This is the next in my little series on what it takes to be a good Catholic. In this post, I will turn to the Catechism of the Catholic Church and write about what is called “The Precepts of the Church“. These are the five least things you can do to be in communion with the Church.
Let me state again, these are “the very necessary minimum in the spirit of prayer and moral effort, in the growth in love of God and neighbor”. I look at it as climbing a ladder to get to heaven. These five things will get you maybe to the second step.
1. Go to Mass
“You shall attend Mass on Sundays and holy days of obligation and rest from servile labor” As Catholics, we are required to go to Mass on Sundays and Holy Days of obligation. Yes, we can go to the Vigil Mass on Saturday afternoon if your parish offers one. If they don’t well then you need to go on Sunday.
What if you are sick? You can be excused if you are too sick to attend. If the weather is extremely bad, you can not go. If you are traveling, you should do your best to go, but if you can’t it’s okay. If your favorite sports team is playing an important game, you still need to go. That is not an excuse. Oh and walking into the church just as the dismissal is being given, doesn’t count.
What about the “rest from servile labor” part? What if you need to go to work to support your family? If you have no other choice than to have to work, then this can be excused, but you should really try your best to find a Mass you can attend. This is just another case where our society has pushed God out of our society, but we won’t get started on that.
2. Go to Confession
“You shall confess your sins at least once a year.” You are required to go to confession at a minimum of once a year. This means going to a priest and confessing to him. Looking up at the sky and telling God your sins doesn’t count. Neither does claiming you couldn’t get to your church (or any other) during the times designated for confession. Did you know a priest is required to hear your confession any time you ask him? Just saying.
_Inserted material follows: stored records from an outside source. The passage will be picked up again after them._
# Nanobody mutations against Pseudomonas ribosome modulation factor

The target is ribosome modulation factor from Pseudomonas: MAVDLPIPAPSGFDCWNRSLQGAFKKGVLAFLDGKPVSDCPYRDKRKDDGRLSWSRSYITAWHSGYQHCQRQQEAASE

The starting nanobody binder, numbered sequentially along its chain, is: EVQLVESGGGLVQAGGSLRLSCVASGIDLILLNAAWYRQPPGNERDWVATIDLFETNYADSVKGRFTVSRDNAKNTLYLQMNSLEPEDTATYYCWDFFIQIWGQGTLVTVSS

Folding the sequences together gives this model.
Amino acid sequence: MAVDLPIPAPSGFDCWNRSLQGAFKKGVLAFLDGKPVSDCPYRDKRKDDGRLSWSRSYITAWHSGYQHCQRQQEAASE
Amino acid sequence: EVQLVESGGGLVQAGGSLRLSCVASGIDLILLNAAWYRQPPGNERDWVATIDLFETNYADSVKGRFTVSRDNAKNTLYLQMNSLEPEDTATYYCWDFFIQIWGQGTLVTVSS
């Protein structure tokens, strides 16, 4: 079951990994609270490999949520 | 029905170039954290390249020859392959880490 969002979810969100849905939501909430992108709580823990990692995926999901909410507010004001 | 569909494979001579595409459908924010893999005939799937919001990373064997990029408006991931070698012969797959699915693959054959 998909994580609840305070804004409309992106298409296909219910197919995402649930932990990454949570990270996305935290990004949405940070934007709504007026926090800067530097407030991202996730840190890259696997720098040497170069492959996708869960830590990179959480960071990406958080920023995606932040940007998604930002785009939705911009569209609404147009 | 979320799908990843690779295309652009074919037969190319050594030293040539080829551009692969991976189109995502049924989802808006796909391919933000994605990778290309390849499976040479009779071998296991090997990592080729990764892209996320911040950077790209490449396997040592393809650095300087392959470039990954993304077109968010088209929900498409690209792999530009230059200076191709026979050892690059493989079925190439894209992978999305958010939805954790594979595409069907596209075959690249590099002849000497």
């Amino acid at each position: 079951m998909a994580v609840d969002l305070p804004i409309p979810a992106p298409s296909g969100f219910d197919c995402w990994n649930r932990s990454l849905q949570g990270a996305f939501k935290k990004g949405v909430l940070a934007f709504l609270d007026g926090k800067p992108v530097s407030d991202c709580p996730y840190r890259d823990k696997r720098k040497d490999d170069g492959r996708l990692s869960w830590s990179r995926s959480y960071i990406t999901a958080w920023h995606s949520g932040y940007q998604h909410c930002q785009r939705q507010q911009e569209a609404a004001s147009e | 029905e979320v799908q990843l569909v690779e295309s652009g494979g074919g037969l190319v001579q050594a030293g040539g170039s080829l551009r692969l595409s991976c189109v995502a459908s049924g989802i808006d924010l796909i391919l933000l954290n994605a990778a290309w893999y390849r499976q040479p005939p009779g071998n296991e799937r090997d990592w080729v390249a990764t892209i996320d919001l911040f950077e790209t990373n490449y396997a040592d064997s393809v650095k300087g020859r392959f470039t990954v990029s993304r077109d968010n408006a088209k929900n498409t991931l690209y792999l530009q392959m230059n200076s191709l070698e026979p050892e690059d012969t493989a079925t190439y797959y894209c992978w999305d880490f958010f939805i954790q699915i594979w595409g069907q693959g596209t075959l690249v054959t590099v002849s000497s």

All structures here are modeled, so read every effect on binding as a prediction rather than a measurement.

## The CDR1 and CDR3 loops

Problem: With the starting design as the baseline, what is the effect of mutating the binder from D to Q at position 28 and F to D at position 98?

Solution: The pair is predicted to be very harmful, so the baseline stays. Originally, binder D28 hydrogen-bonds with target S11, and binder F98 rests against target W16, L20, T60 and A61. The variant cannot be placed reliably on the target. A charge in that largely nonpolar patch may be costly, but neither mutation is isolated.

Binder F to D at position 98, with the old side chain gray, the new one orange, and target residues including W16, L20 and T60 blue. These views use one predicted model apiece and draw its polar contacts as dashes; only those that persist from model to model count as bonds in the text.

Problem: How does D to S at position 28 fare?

While there is no set date the Church would like you to do this, it ties in nicely with precept number three.
3. Receive the Holy Eucharist During Easter
“You shall receive the sacrament of the Eucharist at least during the Easter season.” Since you really shouldn’t receive the Holy Eucharist without receiving the Sacrament of Confession, why not tie these in together? Most parishes even have extra hours for confessions during Lent. Even if you don’t receive the Holy Eucharist the rest of the year, or even if you do, you should at least receive it at Easter Time.
4. Fast and Abstain
“You shall observe the days of fasting and abstinence established by the Church” Did you know there are rules for fasting and abstinence? For example, during Lent, you are not supposed to eat meat on Fridays. How about you aren’t supposed to eat anything one hour before you receive the Holy Eucharist? For the record, the rules today are way easier and laxer than the ones we older folk had to follow.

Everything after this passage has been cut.